That Age Old Saying

Okay, I’m not one to have everything come to a screeching halt at the first sign of trouble. If something big happens, there might be a stutter, a stumble for a few days, but rarely does anything in my world come to a complete stop…until everything falls apart and I feel like I’m in a tailspin, a downward spiral that isn’t going to stop. Heck, I usually have contingency plans for every eventuality I can think of. I even have contingencies forĀ if, heaven forbid, I keel over tomorrow. I have left notes everywhere. I have PowerPoint presentations on how to do some of the stuff I do. I have Post-Its on what needs to happen next, what I’ve done and what I’m going to be doing on other things. Now, I know some of it is gibberish to anyone but me, but it’s a work in progress. Again, contingencies. Heck, I back up my data usually three times and still things go wrong. It’s an eventuality, it will happen.

This post isn’t about being ready for everything. You can’t be. Unfortunately, life has been teaching me that in spades lately. It’s currently taught me that there is no such thing as backing up too much (thank you to my adorable son for that lesson), that sometimes things (bad and good) happen for no reason at all, that the ones who truly care will still care no matter what they are going through at the time and they will ask you how you’re doing before they tell you what they’re doing (I have a few friends I’ve been thanking daily for that, you know who you are, so thank you again), and that no matter how many things we think we don’t take for granted, there will always be things we do take for granted.

So, this blog post is about being thankful for what you have, that age-old cliche. Below this paragraph is a rather lengthy summary of what I’m thankful for. You can read it if you like, sometimes it’s good to step back and take stock of what we have that’s going well when everything seems to be pointing to the negative. I encourage you to post in the comments what you’re thankful for.
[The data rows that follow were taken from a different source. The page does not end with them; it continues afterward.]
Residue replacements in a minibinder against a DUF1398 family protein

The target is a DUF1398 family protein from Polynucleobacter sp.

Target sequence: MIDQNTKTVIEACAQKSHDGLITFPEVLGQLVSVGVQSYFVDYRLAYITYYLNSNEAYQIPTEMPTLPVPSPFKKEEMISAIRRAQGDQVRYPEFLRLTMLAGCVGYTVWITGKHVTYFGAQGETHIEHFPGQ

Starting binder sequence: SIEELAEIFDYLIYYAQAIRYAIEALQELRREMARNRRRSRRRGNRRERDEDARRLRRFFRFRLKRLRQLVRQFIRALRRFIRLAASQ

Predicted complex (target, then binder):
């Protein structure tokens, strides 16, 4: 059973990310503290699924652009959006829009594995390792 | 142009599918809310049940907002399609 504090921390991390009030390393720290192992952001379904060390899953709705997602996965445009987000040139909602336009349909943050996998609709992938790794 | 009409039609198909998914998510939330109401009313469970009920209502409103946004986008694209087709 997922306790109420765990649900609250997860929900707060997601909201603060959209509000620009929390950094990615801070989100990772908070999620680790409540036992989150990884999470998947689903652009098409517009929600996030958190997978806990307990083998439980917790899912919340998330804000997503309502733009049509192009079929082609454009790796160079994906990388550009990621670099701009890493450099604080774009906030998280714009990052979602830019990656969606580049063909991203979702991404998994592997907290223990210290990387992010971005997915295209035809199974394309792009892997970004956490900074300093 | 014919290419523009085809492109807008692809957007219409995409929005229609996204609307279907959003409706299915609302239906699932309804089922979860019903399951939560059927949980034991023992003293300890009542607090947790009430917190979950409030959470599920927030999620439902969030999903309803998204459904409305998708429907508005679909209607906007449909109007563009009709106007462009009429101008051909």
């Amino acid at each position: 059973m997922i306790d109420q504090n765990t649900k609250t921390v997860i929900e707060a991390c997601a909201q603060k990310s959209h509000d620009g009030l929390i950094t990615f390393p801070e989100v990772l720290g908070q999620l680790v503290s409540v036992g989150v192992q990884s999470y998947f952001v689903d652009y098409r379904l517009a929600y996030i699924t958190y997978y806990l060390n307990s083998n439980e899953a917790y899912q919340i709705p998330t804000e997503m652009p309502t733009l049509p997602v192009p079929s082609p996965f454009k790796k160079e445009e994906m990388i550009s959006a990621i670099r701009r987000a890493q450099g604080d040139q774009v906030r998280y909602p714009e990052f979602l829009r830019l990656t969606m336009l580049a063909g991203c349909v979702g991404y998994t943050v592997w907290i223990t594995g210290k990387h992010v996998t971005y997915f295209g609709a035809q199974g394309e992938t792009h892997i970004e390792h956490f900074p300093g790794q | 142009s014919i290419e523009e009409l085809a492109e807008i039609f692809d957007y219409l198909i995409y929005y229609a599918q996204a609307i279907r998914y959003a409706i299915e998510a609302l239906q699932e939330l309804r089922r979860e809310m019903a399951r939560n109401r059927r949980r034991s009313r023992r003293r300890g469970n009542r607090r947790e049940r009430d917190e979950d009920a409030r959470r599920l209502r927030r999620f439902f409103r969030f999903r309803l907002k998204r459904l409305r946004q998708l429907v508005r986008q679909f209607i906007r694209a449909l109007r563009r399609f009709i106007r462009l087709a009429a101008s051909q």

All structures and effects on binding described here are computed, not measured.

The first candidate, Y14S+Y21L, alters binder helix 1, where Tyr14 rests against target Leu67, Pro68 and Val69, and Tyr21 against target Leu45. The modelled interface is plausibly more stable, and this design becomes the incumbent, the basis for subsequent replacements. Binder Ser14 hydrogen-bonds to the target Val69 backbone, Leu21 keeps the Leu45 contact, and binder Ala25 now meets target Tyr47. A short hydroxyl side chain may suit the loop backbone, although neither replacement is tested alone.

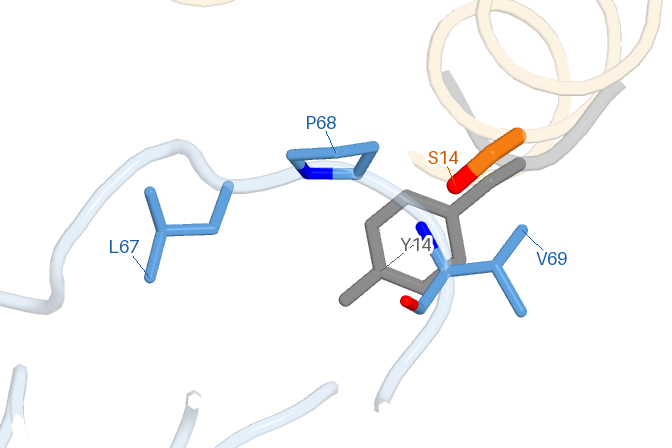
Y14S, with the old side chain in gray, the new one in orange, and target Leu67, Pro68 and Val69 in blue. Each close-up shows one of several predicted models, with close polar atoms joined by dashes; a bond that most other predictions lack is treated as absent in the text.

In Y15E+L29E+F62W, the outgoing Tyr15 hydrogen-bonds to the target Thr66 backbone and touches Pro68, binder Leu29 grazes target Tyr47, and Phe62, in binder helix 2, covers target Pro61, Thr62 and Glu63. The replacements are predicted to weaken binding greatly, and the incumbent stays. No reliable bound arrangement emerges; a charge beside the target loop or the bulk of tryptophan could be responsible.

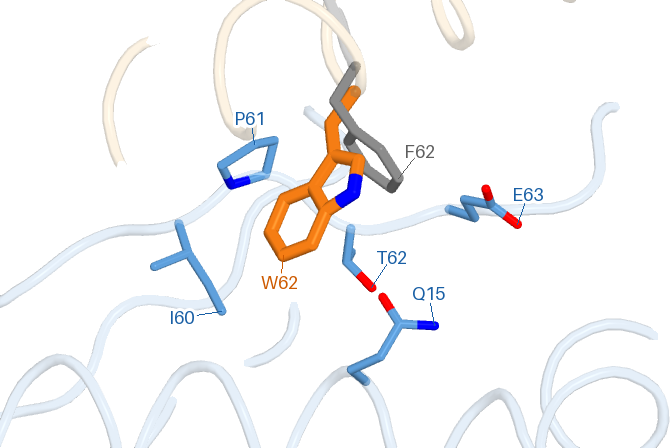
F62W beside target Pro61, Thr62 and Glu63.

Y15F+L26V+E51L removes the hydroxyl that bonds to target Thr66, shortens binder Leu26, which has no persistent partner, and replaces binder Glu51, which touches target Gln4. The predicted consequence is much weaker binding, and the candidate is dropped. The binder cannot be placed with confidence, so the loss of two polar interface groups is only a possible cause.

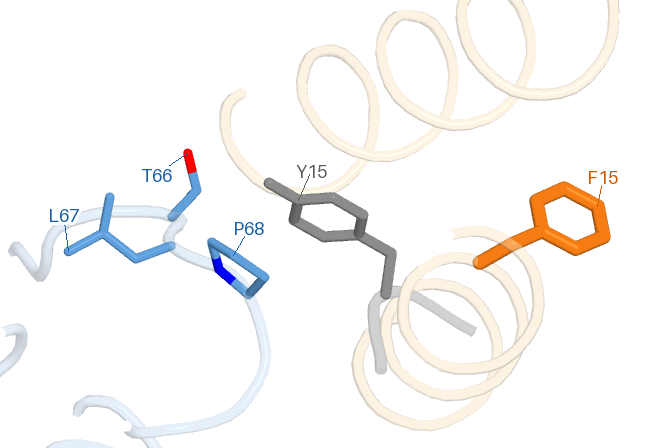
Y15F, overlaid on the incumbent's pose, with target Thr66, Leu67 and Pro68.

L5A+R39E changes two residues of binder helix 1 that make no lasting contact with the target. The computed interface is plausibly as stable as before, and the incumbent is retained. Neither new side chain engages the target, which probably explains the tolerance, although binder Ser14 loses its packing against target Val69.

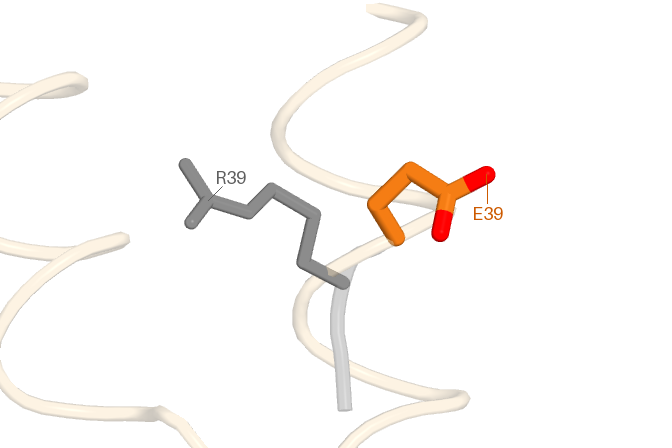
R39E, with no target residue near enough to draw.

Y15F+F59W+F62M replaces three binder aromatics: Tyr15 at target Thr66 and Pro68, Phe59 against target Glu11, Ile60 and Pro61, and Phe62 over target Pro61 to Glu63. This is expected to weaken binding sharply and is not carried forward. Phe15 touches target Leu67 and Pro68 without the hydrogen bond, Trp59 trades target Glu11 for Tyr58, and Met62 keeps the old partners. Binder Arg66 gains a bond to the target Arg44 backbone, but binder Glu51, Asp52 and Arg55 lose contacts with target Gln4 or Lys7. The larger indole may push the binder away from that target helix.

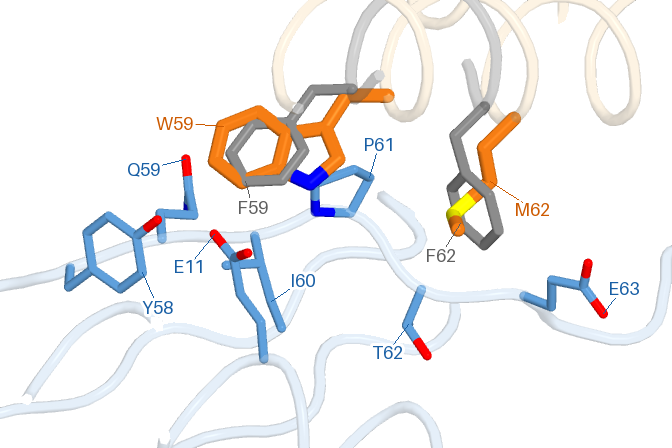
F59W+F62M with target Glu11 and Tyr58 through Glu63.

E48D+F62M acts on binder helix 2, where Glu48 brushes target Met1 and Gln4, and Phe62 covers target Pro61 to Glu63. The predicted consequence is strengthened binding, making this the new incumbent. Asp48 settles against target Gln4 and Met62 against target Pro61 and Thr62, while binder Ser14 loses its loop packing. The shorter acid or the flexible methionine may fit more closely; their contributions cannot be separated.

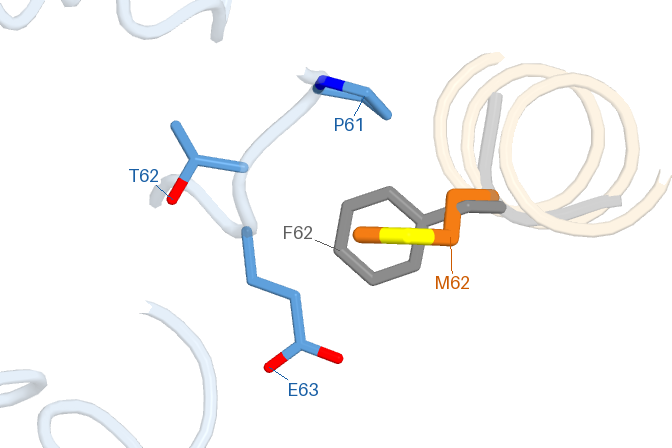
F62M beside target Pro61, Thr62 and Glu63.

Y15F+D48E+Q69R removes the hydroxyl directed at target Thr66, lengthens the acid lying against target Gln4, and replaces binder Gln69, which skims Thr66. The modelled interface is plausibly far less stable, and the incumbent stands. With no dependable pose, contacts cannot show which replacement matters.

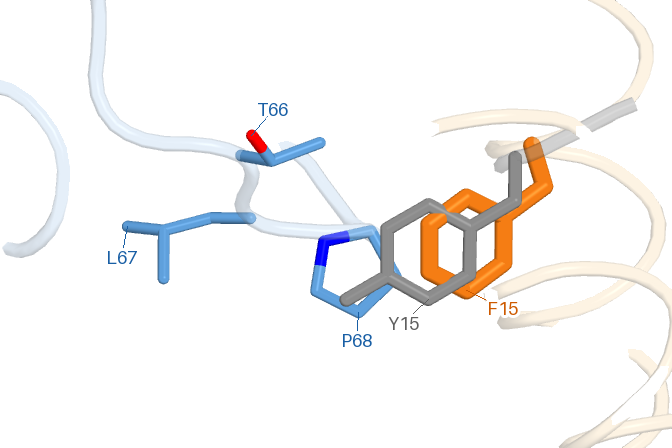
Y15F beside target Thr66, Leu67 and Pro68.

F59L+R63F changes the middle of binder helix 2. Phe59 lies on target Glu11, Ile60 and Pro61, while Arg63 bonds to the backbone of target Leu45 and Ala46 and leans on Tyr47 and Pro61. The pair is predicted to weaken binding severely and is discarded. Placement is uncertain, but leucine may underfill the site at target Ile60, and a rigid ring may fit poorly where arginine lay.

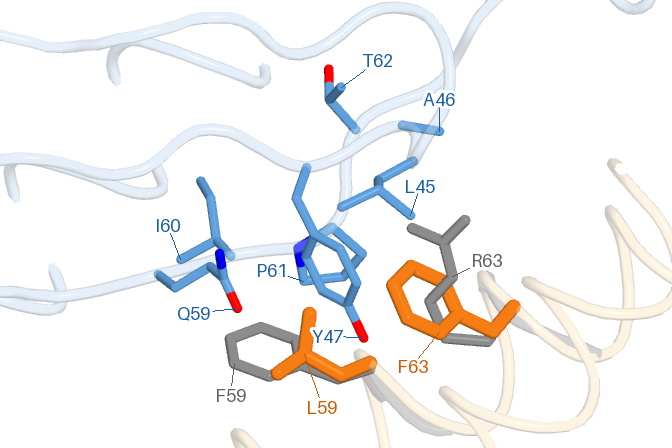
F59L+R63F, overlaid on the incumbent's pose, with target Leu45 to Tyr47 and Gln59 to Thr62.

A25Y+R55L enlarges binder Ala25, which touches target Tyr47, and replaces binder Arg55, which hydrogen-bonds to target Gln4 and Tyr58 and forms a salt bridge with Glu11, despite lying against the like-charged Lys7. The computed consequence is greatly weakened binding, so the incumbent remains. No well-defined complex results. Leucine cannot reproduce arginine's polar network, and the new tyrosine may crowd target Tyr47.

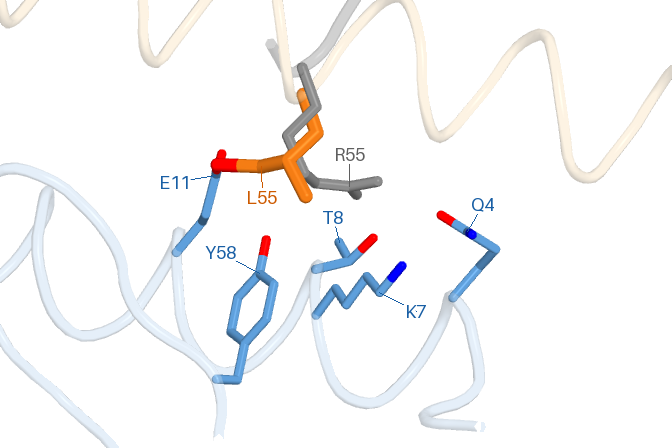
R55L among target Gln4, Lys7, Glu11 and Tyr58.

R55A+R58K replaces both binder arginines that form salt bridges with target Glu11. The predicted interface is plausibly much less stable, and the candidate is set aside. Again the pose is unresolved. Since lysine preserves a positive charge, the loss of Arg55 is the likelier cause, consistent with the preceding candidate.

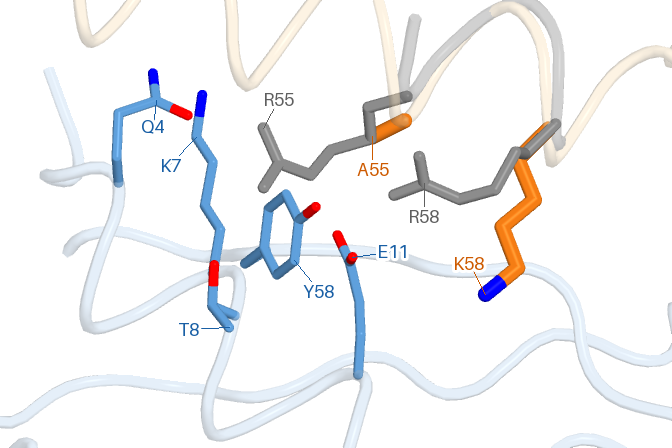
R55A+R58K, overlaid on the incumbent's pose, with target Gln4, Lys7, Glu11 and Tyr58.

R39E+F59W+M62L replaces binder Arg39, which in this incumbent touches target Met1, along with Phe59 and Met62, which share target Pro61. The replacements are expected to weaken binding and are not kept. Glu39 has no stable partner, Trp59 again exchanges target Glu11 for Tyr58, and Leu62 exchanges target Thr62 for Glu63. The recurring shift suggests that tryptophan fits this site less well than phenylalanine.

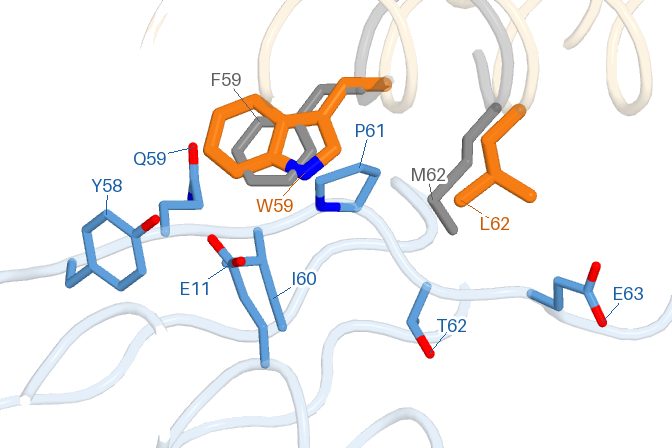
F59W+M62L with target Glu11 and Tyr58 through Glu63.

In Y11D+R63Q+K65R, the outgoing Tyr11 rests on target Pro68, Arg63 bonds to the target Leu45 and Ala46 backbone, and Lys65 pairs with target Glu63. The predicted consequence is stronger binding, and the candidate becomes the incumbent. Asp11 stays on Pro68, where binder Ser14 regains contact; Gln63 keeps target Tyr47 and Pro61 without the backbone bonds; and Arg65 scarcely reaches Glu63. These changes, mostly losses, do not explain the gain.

I’ll tell you what I’m currently thankful for: I’m thankful for each morning I wake up, for each night I go to sleep, for every unlabored breath I take, for those who love me enough to call me and ask how I’m doing. I’m thankful for those people who know by the tone of my voice when something is wrong, for the acquaintances that I have who genuinely care even though they don’t know my situation. I’m thankful for those moments of peace when the house is still or settling and I find hope in the new day ahead. I’m thankful for the years I’ve spent with my husband. I’m thankful for my friends and family. I’m thankful for every bite I eat, for the ways that people show that they love me. I’m thankful I can still function on an everyday basis. I’m thankful I’m an optimist. I’m thankful for the little things people do sometimes that they think go unnoticed but mean the world to me. I’m thankful for the outpouring of love and support people have given lately. I’m thankful for the ability to rest. I’m thankful I have people that I worry about and people who worry about me. I’m thankful for other people’s blogs that talk of struggles and how they overcame them. I”m thankful for inspiration and prayers, even from people who don’t have the same beliefs as I do. There are so many more things I’m thankful for, but I’m going to leave my list here; partially because I’m exhausted, but partially because I’d be here all night if I continued. Every time I look around I see more that I’m thankful for, and not one is about the stuff, but they’re all about the things that money can’t buy like comfort and hope and resilience and childlike innocence. Thank you for reading my post.